Yes, they were legally married, but that was just a piece of paper. And her new status as his wife aside, the woman sitting across from him was still the same woman he’d known for more than ten years, his best friend and most trusted confidante. There was no need for their altered marital status—or one little kiss—to change their relationship.
But they did have to do something about their living arrangements. “I’ll ask Nate if I can borrow his truck when we get back.”
She picked up her wine. “Why do you need his truck?”
“To move your stuff.”
She set down the glass without drinking. “I’m not moving into your place.”
He popped a shrimp into his mouth and wondered why she sounded genuinely startled by the idea. “My condo’s bigger than your apartment,” he said logically. “And I have two bedrooms.”
“I know, but...” Her protest trailed off.
“But?” he prompted.
She just shook her head. “Obviously I didn’t give the details of this arrangement enough thought,” she admitted.
“What did you think—that we’d continue to live as we have been?”
“Of course not,” she denied, but the color that filled her cheeks confirmed to him that was exactly what she’d thought.
“I agreed to separate bedrooms, not separate addresses,” he said.
“But you don’t have a bed in your second bedroom,” she pointed out.
“We’ll move my desk out and your bed in. If anyone asks why, we’ll explain that we wanted to have a guest room for your sister when she comes to visit.”
She considered this and finally, reluctantly, nodded. “But what if she really does want to come for a sleepover?”
“How often does she stay at your place?”
“Hardly ever,” she admitted, stabbing a piece of cauliflower with her fork.
“Then we’ll worry about that if and when it happens.”
She nodded, although not entirely happily, as she nibbled on the tender-crisp vegetable. “Your condo is almost a half-hour drive from South Ridge High School,” she pointed out. “I can be at work from my apartment in less than ten minutes.”
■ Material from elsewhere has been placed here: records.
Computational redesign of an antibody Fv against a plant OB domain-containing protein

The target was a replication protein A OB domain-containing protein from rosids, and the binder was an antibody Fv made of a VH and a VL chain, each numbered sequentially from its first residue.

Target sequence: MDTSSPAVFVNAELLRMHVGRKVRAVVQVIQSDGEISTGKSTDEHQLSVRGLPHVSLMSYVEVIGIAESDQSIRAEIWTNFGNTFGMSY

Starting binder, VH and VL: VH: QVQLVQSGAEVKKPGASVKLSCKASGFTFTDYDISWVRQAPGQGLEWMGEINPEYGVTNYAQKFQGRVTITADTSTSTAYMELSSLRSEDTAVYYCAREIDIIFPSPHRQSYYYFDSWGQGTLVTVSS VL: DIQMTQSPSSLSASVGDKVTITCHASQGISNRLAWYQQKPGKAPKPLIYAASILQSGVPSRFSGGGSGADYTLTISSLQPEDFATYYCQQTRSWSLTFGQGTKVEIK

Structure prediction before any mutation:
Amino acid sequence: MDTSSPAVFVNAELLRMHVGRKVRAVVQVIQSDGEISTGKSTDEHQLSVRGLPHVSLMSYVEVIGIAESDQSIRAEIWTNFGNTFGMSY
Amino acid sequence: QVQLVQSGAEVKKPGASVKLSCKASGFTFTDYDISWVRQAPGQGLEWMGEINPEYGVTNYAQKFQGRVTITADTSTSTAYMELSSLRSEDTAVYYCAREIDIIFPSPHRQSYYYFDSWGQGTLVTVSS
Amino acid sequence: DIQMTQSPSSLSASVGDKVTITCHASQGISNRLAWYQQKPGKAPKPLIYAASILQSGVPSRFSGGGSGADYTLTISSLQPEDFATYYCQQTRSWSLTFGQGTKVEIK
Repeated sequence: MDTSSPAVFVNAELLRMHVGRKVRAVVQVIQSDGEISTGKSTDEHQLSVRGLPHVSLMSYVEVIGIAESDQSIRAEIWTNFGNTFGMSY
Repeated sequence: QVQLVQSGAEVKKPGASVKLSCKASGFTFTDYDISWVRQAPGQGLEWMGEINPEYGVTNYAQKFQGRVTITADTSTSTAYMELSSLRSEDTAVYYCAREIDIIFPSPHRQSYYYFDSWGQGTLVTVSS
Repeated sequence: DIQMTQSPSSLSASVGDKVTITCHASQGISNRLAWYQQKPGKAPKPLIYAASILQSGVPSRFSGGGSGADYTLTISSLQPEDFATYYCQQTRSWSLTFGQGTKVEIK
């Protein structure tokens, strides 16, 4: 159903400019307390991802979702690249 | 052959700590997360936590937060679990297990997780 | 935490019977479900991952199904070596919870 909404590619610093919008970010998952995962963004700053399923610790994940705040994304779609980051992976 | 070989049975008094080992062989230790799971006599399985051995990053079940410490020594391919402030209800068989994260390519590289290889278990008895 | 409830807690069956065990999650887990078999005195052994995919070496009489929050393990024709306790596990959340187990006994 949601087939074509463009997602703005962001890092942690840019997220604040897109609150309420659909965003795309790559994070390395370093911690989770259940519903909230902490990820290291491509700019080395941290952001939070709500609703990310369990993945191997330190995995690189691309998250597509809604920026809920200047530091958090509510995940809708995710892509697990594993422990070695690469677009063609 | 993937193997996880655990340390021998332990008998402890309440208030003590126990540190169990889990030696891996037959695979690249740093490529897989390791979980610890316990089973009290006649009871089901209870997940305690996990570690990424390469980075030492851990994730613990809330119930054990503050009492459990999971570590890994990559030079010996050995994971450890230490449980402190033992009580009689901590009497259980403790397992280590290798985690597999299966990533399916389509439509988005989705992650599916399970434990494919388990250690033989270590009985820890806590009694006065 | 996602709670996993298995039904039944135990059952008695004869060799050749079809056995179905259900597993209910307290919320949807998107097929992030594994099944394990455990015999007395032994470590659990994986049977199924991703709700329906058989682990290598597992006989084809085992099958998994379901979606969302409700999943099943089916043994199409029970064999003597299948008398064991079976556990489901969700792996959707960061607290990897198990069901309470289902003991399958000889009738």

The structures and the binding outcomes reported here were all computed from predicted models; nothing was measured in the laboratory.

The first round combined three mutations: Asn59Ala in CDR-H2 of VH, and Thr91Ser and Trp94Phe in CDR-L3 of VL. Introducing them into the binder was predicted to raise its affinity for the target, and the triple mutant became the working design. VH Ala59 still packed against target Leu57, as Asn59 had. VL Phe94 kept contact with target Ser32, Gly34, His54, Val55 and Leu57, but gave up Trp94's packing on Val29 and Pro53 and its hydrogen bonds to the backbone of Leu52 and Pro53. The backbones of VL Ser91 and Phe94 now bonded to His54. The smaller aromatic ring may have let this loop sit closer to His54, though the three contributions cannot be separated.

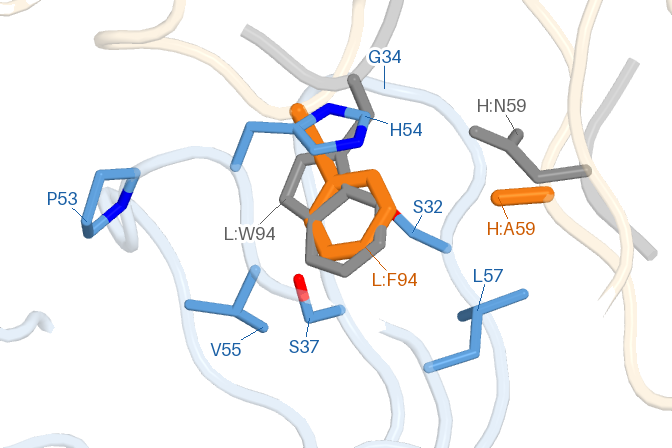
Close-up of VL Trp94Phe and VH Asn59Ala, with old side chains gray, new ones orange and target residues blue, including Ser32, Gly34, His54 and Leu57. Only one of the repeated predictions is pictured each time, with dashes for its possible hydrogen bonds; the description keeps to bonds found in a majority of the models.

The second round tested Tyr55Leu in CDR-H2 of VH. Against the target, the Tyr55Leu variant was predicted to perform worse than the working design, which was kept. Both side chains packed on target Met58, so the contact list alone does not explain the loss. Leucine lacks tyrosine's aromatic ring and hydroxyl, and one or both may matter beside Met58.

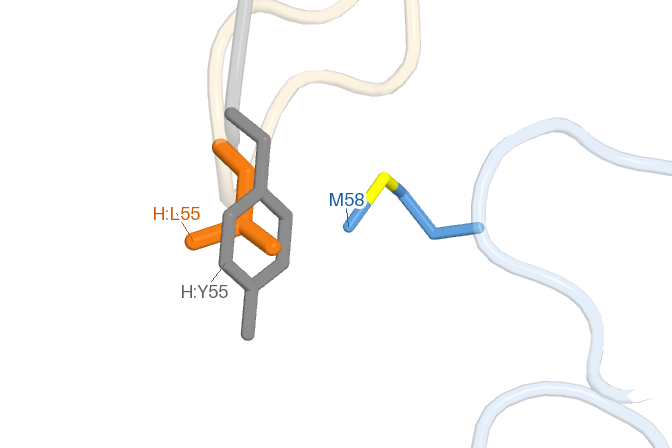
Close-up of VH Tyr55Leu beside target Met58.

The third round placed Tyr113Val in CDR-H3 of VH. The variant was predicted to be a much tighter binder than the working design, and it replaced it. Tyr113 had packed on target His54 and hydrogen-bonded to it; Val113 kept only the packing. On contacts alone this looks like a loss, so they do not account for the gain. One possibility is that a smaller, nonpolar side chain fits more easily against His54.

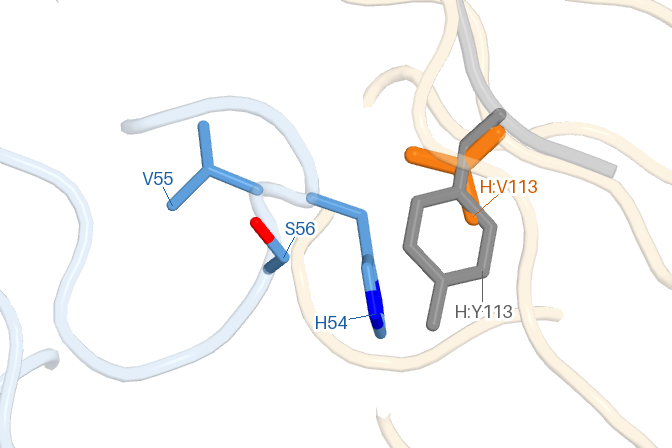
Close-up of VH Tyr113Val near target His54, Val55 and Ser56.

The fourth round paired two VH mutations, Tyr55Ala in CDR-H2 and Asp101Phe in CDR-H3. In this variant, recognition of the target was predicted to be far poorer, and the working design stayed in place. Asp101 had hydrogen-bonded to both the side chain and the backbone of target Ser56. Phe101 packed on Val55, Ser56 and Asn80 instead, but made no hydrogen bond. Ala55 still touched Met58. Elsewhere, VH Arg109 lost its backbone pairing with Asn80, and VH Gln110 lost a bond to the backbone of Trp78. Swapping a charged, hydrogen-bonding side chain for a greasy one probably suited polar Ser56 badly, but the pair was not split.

“So you’ll have to get up a little earlier in the morning,” he acknowledged.
“I’m more concerned about how long my car will last with the extra miles I’ll be putting on it every day.”
“We’ll get you a new one.”
She frowned. “You’re not buying me a new car.”
“Why not?”
“Because.”
He lifted a forkful of mashed potatoes. “What kind of an answer is that?”
“A valid one,” she said stubbornly.
“Are you forgetting that I’m rich now?”
“I didn’t marry you for your money.”
“Actually, you did.”
She flushed. “Okay, I did. But only for a small part of it and only for Becca.”
“Because she needs the surgery,” he acknowledged. “Just like she needed new shoes when you took that fifty bucks off me back in high school.”
The color in her cheeks deepened. “She’s a kid from a single-parent family in the wrong part of town—I just want her to have a chance.”
“And she does,” he told her. “Because she has you in her corner.”
“And you,” Kenna said. “You were the one who found Dr. Rakem.”